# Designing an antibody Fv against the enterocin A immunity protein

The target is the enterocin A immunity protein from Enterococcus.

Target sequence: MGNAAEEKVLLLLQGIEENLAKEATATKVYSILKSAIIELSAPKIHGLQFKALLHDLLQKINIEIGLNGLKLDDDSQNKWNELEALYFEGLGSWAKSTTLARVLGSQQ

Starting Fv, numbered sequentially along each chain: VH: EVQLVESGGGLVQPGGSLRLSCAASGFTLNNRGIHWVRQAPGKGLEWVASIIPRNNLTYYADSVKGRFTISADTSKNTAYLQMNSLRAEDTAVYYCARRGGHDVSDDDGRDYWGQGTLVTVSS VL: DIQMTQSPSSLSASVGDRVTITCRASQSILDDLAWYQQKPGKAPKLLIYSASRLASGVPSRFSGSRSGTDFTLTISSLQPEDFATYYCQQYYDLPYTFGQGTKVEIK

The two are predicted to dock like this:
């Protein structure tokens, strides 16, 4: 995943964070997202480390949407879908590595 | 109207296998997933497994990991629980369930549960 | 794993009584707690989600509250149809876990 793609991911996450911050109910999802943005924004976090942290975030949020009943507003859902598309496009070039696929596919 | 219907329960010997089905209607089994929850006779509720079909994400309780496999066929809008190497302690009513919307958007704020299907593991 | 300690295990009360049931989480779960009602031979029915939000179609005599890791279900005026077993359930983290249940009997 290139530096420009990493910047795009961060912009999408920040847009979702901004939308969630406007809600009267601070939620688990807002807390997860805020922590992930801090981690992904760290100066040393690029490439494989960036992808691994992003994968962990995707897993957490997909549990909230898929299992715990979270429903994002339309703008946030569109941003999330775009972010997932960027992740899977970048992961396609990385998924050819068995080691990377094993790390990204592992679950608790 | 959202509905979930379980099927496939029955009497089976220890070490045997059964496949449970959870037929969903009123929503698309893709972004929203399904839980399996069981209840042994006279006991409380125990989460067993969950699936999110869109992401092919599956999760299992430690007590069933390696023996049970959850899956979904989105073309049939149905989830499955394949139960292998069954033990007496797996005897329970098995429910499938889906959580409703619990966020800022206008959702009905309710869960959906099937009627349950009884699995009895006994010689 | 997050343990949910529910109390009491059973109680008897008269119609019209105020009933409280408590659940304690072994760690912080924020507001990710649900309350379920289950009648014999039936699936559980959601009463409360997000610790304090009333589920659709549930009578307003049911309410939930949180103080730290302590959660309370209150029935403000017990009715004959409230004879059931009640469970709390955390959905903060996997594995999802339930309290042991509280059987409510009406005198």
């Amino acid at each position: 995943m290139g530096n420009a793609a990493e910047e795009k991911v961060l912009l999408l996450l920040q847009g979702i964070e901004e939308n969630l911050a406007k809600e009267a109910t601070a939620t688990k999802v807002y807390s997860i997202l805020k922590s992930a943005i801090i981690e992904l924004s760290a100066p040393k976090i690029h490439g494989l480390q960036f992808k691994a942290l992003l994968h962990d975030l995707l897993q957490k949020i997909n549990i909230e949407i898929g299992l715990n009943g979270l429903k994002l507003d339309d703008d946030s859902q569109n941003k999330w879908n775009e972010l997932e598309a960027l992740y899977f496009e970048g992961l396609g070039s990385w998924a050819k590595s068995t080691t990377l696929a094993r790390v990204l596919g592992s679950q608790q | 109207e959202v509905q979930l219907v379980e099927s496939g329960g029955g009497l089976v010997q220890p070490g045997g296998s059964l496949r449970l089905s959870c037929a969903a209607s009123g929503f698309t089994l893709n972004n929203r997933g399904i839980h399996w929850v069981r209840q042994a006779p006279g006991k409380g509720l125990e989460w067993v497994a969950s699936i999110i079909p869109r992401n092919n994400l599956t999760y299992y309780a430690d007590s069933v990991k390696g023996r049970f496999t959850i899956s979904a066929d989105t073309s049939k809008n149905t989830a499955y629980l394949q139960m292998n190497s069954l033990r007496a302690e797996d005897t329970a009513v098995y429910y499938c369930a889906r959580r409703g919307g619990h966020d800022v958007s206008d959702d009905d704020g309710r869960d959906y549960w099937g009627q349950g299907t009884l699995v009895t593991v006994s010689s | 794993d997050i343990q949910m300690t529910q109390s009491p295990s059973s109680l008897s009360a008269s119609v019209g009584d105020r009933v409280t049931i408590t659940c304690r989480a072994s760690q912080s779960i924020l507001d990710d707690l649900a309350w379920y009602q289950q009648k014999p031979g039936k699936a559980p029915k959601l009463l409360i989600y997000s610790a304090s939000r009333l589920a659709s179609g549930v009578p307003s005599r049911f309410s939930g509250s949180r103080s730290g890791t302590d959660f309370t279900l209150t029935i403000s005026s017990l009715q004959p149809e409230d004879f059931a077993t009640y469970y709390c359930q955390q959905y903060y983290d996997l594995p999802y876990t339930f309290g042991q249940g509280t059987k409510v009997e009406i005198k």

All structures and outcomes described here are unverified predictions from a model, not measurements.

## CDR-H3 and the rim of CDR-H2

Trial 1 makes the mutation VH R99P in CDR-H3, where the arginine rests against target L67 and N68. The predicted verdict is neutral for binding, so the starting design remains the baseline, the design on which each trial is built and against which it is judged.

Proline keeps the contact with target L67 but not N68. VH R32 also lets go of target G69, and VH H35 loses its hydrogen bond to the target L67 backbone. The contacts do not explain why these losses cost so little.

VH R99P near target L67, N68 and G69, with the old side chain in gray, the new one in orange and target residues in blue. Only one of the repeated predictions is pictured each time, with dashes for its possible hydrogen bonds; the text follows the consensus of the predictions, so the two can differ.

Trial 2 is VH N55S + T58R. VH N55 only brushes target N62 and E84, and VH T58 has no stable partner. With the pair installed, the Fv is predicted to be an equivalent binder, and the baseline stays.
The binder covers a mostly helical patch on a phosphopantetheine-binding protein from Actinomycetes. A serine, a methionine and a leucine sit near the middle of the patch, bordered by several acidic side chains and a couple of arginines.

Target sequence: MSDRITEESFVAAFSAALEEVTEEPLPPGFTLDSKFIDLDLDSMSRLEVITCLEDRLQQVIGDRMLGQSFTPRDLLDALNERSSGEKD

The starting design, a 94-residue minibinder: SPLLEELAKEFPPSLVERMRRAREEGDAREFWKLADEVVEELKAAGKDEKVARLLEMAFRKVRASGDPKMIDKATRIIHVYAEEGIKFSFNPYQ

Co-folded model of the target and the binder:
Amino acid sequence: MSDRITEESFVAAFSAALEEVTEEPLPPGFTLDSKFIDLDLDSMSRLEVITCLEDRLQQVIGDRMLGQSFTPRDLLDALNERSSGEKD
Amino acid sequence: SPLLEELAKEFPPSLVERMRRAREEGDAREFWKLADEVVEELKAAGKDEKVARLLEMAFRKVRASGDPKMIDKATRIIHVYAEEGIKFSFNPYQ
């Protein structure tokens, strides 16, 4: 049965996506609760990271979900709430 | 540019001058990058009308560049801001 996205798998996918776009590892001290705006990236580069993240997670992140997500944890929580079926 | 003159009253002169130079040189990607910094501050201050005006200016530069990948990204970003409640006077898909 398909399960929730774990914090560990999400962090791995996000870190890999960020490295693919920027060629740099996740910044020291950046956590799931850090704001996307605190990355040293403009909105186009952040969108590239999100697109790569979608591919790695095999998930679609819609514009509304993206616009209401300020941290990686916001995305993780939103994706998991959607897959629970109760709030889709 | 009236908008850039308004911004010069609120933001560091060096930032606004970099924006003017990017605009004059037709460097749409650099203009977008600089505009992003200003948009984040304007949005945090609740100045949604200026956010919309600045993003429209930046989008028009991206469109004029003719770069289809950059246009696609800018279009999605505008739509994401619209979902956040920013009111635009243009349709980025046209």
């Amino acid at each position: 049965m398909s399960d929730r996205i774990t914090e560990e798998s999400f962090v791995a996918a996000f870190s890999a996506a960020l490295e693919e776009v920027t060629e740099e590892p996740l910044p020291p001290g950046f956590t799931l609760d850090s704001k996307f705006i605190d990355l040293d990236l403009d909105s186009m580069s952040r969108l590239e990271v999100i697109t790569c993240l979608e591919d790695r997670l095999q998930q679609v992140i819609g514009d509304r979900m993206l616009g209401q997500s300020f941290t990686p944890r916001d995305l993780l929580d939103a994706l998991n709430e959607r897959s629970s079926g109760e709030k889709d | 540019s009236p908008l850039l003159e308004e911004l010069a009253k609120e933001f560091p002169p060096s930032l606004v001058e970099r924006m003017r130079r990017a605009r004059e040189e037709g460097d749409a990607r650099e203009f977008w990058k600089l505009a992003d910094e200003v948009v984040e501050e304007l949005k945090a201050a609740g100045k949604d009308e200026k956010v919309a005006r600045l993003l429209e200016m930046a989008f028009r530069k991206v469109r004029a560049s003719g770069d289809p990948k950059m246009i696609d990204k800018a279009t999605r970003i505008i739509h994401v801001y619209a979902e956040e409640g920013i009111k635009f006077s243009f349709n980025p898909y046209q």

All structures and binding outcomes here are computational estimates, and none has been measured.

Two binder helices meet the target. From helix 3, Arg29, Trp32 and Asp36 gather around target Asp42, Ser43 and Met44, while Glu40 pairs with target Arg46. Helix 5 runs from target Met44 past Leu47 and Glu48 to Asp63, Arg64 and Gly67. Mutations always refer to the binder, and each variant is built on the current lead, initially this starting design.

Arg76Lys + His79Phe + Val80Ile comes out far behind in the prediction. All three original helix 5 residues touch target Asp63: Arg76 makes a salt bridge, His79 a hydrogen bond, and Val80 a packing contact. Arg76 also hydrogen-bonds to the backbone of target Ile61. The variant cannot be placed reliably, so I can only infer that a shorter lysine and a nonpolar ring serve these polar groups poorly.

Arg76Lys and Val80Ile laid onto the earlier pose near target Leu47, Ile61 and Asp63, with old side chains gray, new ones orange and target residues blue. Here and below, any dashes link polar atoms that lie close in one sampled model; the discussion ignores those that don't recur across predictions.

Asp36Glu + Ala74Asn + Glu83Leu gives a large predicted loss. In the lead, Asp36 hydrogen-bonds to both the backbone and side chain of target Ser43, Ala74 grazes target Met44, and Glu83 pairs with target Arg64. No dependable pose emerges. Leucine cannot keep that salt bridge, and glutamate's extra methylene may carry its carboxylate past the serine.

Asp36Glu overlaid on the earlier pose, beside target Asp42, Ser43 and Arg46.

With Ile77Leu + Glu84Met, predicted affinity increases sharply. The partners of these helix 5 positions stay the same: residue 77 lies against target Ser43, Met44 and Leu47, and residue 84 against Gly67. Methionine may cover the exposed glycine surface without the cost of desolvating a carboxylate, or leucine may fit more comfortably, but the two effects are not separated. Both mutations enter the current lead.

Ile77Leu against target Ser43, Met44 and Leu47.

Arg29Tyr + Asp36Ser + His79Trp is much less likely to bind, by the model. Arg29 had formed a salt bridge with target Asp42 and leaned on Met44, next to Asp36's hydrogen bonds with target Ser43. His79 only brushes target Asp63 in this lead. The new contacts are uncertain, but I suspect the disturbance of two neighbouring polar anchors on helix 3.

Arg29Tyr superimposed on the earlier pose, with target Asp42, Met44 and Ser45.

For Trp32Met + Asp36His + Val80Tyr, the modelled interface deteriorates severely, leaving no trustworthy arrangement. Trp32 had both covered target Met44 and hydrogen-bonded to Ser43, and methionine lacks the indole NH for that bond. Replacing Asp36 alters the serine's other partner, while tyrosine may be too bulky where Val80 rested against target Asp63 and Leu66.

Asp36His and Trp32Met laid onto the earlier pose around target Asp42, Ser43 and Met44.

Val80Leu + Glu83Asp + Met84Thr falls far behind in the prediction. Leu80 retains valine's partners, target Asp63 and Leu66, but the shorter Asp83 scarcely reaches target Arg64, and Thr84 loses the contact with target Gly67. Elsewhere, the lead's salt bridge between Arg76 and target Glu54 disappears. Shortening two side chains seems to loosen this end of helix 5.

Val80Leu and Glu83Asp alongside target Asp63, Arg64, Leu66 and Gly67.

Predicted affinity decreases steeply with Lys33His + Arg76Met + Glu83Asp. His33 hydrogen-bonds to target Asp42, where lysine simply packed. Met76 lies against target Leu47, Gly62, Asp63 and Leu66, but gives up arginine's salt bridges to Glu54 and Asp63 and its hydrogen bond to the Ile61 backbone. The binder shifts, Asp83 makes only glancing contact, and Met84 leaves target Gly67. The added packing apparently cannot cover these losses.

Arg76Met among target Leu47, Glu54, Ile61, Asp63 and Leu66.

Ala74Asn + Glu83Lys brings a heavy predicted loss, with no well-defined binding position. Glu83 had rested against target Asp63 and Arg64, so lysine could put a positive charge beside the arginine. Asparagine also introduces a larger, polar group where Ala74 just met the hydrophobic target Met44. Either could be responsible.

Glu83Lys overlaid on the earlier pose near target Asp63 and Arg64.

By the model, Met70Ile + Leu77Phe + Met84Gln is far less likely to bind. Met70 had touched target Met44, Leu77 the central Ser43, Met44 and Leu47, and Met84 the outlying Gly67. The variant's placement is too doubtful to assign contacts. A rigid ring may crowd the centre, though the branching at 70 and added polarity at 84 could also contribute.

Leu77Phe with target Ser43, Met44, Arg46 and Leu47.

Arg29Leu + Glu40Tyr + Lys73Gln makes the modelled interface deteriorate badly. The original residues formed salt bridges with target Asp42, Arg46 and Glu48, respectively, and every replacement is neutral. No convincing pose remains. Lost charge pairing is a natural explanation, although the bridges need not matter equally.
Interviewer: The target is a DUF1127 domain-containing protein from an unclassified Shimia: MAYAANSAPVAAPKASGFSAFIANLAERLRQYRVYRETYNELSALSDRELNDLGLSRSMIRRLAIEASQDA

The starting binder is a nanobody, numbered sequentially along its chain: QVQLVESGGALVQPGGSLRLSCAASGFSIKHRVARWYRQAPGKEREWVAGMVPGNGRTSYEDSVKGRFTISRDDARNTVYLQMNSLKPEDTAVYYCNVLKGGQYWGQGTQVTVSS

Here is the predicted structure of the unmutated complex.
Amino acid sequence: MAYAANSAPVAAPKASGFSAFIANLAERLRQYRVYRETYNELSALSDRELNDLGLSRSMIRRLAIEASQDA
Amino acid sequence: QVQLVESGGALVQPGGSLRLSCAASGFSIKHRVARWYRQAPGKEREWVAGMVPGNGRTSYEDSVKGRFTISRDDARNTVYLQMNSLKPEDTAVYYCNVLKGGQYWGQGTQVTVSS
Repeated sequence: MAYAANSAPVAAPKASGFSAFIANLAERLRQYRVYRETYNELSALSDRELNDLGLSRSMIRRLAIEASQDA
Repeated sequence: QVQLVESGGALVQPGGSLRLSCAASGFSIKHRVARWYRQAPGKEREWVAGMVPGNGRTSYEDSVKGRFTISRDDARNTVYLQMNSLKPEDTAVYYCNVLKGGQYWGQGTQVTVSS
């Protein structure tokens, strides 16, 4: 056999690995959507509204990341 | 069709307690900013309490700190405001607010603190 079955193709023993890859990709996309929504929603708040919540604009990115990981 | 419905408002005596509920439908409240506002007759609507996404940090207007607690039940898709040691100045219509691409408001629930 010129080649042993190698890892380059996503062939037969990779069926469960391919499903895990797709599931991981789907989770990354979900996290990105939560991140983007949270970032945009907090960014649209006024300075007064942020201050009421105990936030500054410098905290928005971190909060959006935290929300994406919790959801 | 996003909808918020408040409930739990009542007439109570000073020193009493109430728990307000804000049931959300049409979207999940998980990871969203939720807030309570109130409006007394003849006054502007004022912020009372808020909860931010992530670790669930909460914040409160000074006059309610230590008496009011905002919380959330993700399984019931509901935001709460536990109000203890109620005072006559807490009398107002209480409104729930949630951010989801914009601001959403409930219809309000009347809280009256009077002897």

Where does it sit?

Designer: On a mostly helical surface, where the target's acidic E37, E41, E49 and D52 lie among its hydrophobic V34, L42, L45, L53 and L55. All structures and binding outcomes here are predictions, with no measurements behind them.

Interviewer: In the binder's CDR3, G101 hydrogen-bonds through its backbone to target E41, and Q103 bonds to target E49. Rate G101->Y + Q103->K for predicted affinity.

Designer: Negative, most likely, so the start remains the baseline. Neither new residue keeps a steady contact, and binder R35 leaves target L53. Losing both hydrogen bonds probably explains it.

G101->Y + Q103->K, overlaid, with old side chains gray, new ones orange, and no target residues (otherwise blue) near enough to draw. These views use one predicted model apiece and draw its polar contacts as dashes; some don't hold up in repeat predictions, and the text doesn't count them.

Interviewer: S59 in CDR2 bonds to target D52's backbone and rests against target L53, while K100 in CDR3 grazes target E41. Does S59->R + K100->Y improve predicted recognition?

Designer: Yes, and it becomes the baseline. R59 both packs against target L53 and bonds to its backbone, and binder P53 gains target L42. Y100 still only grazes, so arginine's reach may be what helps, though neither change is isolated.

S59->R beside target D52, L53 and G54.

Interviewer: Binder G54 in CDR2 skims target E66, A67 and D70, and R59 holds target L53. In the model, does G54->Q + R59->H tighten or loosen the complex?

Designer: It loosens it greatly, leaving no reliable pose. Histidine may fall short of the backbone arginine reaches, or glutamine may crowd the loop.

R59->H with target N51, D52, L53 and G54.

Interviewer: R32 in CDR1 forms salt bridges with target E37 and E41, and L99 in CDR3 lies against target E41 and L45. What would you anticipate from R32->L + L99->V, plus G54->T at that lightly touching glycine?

**WHAT YOU WILL DO**: From the data above, copy each line where the string "sequentially" appears.

**TASK OUTPUT**:
Starting Fv, numbered sequentially along each chain: VH: EVQLVESGGGLVQPGGSLRLSCAASGFTLNNRGIHWVRQAPGKGLEWVASIIPRNNLTYYADSVKGRFTISADTSKNTAYLQMNSLRAEDTAVYYCARRGGHDVSDDDGRDYWGQGTLVTVSS VL: DIQMTQSPSSLSASVGDRVTITCRASQSILDDLAWYQQKPGKAPKLLIYSASRLASGVPSRFSGSRSGTDFTLTISSLQPEDFATYYCQQYYDLPYTFGQGTKVEIK
The starting binder is a nanobody, numbered sequentially along its chain: QVQLVESGGALVQPGGSLRLSCAASGFSIKHRVARWYRQAPGKEREWVAGMVPGNGRTSYEDSVKGRFTISRDDARNTVYLQMNSLKPEDTAVYYCNVLKGGQYWGQGTQVTVSS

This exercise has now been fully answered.